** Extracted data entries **

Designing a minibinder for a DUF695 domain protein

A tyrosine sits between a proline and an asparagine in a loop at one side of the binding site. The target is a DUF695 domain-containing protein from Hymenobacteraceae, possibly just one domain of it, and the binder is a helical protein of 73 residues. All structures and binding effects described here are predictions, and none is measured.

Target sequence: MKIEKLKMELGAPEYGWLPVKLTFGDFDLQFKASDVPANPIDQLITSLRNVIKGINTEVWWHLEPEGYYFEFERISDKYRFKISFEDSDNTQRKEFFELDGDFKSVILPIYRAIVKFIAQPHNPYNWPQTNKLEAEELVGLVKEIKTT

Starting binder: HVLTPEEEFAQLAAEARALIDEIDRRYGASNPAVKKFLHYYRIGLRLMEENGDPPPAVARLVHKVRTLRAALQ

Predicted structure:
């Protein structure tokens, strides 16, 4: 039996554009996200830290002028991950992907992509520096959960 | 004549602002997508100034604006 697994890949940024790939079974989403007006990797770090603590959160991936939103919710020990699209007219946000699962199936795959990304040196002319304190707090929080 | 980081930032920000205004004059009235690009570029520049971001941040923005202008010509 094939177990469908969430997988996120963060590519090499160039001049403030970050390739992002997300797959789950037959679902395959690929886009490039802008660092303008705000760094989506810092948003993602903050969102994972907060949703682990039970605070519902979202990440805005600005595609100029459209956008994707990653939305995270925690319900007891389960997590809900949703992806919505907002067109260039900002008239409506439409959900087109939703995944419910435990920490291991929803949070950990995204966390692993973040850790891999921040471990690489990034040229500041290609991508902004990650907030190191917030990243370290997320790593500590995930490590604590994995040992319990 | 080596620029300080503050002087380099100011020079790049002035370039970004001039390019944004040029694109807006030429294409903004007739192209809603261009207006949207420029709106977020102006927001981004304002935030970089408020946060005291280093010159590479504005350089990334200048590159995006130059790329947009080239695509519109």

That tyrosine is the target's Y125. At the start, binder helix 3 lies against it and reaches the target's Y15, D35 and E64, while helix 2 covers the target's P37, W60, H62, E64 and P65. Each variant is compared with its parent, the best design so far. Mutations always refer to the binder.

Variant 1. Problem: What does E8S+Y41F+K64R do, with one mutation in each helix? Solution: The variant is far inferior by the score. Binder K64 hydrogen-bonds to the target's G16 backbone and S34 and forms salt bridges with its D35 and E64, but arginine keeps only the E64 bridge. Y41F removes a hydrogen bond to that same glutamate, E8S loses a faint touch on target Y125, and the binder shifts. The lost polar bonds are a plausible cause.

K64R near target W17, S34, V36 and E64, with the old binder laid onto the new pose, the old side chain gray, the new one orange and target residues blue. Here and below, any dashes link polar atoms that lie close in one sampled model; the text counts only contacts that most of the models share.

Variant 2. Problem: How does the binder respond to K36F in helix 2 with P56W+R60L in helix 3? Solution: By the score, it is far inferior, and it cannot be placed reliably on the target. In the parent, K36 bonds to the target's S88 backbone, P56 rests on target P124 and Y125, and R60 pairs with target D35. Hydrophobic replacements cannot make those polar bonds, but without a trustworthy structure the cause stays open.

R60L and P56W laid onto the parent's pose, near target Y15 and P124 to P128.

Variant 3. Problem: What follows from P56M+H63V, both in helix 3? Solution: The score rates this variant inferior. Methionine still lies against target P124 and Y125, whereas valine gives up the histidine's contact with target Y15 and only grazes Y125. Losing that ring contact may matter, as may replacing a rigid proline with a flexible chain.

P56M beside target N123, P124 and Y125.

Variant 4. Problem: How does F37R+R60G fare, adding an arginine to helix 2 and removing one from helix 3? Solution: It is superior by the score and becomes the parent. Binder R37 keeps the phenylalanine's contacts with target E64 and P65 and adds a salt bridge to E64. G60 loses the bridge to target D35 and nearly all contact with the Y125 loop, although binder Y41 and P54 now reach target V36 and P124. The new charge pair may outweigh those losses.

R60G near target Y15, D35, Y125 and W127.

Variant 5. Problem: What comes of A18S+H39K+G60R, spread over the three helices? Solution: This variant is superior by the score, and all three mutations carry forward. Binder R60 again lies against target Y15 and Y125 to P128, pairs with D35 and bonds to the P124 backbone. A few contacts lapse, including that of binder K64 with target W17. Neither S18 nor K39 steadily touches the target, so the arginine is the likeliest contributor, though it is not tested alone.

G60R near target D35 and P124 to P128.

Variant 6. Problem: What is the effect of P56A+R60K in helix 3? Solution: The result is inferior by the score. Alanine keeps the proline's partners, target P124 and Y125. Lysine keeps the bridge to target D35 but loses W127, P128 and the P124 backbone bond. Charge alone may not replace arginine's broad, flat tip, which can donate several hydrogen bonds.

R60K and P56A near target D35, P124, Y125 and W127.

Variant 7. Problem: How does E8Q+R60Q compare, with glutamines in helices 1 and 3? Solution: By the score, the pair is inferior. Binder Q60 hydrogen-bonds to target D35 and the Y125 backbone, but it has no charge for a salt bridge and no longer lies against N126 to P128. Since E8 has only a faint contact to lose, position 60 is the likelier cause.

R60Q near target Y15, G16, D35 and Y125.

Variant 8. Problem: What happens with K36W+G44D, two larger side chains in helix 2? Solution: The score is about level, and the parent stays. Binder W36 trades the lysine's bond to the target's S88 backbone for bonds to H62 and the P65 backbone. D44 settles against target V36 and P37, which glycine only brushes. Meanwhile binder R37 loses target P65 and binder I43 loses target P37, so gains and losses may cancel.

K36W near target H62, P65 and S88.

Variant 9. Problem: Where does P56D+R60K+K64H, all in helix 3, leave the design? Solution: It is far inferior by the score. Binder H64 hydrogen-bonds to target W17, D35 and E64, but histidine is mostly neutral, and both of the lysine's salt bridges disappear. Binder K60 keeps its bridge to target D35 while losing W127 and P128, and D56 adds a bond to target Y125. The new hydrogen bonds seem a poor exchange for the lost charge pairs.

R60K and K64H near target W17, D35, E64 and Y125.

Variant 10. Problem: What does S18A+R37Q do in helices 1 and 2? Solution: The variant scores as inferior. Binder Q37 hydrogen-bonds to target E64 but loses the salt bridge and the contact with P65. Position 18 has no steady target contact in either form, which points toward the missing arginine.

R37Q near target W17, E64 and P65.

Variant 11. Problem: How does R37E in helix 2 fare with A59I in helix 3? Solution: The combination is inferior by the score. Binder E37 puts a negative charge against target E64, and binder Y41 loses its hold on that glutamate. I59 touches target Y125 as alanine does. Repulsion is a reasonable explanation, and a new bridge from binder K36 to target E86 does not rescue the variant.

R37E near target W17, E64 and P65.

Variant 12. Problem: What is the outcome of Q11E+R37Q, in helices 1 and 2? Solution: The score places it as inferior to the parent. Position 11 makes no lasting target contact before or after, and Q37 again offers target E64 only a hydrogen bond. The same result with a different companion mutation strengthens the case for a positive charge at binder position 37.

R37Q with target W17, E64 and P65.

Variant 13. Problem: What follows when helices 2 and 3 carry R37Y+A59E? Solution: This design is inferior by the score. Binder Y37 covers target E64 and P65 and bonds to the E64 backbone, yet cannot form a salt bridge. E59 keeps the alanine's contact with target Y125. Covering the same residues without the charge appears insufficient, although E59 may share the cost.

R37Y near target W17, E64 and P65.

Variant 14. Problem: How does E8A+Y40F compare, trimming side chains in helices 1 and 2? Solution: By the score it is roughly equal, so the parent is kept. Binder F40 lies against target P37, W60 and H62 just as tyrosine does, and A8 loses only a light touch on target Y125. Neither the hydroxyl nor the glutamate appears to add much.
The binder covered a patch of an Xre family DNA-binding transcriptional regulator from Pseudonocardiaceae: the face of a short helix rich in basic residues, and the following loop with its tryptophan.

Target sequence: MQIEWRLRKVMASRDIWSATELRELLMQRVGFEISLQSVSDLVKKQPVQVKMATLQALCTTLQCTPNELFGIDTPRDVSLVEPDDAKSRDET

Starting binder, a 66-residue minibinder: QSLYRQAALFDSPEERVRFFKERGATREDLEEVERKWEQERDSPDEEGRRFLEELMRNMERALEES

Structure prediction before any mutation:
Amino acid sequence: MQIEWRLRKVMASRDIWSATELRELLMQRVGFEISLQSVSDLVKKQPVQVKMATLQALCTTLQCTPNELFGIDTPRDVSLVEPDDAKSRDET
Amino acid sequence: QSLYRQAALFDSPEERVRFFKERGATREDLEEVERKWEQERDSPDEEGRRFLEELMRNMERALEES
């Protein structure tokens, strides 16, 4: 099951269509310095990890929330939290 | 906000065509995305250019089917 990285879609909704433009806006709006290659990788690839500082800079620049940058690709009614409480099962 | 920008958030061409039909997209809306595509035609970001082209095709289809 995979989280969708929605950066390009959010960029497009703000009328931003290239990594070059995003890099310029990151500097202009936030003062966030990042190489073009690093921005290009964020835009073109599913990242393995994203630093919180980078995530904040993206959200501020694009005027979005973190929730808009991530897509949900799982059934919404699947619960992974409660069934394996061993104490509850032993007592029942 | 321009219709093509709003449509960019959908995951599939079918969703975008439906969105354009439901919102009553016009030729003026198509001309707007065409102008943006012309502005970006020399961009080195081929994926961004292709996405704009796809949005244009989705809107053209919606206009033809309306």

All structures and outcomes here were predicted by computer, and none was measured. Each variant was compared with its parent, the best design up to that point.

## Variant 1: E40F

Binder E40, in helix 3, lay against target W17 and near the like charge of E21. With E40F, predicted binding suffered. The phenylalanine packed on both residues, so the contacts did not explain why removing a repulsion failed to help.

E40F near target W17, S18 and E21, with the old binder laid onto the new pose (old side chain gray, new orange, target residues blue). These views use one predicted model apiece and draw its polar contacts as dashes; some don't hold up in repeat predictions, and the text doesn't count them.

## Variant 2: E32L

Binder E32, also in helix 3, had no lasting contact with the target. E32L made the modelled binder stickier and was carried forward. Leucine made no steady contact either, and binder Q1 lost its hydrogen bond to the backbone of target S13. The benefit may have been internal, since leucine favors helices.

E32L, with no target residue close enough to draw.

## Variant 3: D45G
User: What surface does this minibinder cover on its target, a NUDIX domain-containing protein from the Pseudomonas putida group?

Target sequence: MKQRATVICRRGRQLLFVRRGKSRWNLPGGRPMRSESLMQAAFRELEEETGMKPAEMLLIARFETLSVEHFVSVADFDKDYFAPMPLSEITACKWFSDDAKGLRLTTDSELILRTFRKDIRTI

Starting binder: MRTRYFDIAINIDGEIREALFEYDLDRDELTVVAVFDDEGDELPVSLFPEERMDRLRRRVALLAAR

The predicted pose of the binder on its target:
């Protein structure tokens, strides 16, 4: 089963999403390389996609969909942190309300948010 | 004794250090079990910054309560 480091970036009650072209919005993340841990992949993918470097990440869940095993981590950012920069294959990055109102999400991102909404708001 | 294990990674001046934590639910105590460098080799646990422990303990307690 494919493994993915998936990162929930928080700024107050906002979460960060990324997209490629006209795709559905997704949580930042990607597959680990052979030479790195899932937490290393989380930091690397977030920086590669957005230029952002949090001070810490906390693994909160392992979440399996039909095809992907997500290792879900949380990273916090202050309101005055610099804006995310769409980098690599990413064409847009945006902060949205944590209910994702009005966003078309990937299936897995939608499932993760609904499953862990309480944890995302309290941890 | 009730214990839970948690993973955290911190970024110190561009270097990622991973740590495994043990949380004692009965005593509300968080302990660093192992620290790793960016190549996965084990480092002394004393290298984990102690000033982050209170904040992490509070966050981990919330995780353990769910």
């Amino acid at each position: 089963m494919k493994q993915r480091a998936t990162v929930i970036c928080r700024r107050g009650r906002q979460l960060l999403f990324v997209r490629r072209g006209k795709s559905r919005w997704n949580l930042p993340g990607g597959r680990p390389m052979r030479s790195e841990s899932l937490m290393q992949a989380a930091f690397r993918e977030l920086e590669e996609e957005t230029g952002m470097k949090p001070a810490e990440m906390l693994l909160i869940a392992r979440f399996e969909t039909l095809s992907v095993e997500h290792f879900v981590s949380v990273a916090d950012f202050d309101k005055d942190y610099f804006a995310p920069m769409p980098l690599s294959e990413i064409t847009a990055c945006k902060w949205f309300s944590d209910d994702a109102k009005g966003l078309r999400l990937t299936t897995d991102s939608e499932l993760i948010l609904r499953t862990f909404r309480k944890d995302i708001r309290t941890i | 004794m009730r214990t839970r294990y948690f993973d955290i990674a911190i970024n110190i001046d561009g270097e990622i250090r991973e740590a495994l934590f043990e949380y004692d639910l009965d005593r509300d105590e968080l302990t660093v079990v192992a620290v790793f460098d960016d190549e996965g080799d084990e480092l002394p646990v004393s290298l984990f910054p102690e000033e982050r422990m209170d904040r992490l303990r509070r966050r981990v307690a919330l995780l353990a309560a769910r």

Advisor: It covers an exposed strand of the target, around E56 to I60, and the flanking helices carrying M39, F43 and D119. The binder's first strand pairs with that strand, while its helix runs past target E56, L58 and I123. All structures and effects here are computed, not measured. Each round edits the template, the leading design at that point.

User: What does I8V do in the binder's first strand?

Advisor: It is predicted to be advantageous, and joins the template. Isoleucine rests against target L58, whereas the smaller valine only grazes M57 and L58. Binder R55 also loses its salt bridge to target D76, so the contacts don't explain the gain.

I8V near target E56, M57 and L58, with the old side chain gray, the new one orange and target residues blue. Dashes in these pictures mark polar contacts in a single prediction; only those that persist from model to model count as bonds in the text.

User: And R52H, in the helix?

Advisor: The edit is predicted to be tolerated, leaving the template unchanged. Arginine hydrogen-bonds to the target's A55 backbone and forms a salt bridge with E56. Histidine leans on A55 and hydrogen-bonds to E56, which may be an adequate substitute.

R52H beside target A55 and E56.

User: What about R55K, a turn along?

** Directions for this task **
Take the lines above from the one containing "Variant 5. Problem: What" down to the one containing "R60K and P56A", and transcribe them exactly, both ends included.

** Exercise response **
Variant 5. Problem: What comes of A18S+H39K+G60R, spread over the three helices? Solution: This variant is superior by the score, and all three mutations carry forward. Binder R60 again lies against target Y15 and Y125 to P128, pairs with D35 and bonds to the P124 backbone. A few contacts lapse, including that of binder K64 with target W17. Neither S18 nor K39 steadily touches the target, so the arginine is the likeliest contributor, though it is not tested alone.

G60R near target D35 and P124 to P128.

Variant 6. Problem: What is the effect of P56A+R60K in helix 3? Solution: The result is inferior by the score. Alanine keeps the proline's partners, target P124 and Y125. Lysine keeps the bridge to target D35 but loses W127, P128 and the P124 backbone bond. Charge alone may not replace arginine's broad, flat tip, which can donate several hydrogen bonds.

R60K and P56A near target D35, P124, Y125 and W127.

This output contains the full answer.